The tool must be aimed at being executed unattended on remote servers which are expected to have a mainstream (as of the 2020s) architecture regarding operating system (GNU/Linux variants and other Unix-like OSes) and hardware stack, such as
- a few Intel-compatible or ARM-like CPUs per host
- a few levels of memory caches
- a few gigabytes of random-access memory
- several gigabytes of solid-state storage
It should successfully run on
- bare-metal
- virtual servers
- containerized images
using standard compilers, dependencies and libraries already available in the repositories of most current operating systems distributions.
Preference should be given to open source compilers, dependencies and libraries. Small problems might be executed in a single host but large problems ought to be split through several server instances depending on the processing and memory requirements. The computational implementation should adhere to open and well-established parallelization standards.

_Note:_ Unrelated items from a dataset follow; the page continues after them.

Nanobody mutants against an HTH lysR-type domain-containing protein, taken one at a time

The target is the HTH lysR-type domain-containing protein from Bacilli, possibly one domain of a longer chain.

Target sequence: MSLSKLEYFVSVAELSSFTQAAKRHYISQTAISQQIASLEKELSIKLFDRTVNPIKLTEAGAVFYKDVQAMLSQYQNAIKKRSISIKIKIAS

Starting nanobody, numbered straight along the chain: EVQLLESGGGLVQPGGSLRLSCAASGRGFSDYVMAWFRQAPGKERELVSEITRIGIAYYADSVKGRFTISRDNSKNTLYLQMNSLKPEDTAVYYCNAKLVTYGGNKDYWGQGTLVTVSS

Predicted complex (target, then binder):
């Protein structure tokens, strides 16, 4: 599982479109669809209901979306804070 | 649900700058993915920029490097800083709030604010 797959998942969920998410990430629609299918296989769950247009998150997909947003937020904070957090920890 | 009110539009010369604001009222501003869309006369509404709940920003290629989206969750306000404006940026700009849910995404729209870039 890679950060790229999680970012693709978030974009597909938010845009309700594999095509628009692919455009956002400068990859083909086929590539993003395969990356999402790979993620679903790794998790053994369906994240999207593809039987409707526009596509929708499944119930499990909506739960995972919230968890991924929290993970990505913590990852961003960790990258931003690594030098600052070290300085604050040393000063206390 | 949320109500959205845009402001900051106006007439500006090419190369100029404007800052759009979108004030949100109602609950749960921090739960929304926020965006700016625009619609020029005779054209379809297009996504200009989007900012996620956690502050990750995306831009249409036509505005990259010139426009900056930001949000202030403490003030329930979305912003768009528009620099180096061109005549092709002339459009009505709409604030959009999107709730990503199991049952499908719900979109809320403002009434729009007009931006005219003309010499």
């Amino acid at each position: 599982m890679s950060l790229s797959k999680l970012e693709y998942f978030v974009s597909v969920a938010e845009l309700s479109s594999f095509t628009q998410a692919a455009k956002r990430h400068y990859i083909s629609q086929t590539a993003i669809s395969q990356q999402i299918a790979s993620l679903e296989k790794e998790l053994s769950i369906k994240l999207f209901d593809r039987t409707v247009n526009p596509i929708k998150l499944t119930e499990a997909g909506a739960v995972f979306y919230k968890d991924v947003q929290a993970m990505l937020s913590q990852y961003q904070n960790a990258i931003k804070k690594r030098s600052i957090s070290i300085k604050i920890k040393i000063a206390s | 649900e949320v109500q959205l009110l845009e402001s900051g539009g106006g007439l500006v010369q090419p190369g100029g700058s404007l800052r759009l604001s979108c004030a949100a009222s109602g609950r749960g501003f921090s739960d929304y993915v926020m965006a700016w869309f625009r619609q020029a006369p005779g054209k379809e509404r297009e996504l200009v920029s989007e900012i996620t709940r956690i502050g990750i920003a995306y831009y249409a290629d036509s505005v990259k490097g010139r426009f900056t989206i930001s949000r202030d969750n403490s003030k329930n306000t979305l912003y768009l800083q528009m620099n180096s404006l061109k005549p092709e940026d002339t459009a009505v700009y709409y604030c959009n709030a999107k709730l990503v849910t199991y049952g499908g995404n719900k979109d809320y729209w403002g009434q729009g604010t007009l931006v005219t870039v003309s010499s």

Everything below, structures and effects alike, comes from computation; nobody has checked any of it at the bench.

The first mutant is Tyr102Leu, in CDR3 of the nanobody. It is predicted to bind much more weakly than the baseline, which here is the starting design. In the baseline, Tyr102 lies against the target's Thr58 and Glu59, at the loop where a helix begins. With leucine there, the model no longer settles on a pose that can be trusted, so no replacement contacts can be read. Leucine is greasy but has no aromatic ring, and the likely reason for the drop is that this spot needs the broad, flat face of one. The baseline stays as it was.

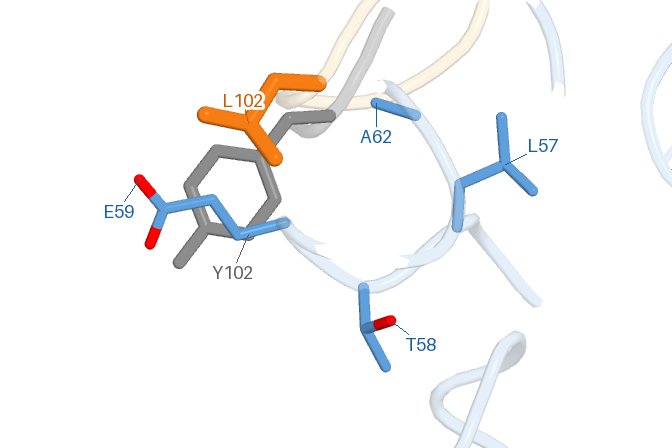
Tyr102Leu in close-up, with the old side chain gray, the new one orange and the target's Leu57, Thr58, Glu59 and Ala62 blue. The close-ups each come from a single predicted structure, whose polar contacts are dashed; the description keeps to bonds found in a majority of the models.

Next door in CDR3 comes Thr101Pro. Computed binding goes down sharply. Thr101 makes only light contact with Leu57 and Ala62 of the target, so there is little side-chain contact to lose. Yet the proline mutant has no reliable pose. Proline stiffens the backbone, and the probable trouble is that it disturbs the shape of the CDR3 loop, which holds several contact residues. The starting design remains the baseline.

Ability to run on local desktop personal computers and/laptops is not required but suggested as a mean of giving the opportunity to users to test and debug small coarse computational models before launching the large computation on a HPC cluster or on a set of scalable cloud instances. Support for non-GNU/Linux operating systems is not required but also suggested.
Mobile platforms such as tablets and phones are not suitable to run engineering simulations due to their lack of proper electronic cooling mechanisms. They are suggested to be used to control one (or more) instances of the tool running on the cloud, and even to pre and post process results through mobile and/or web interfaces.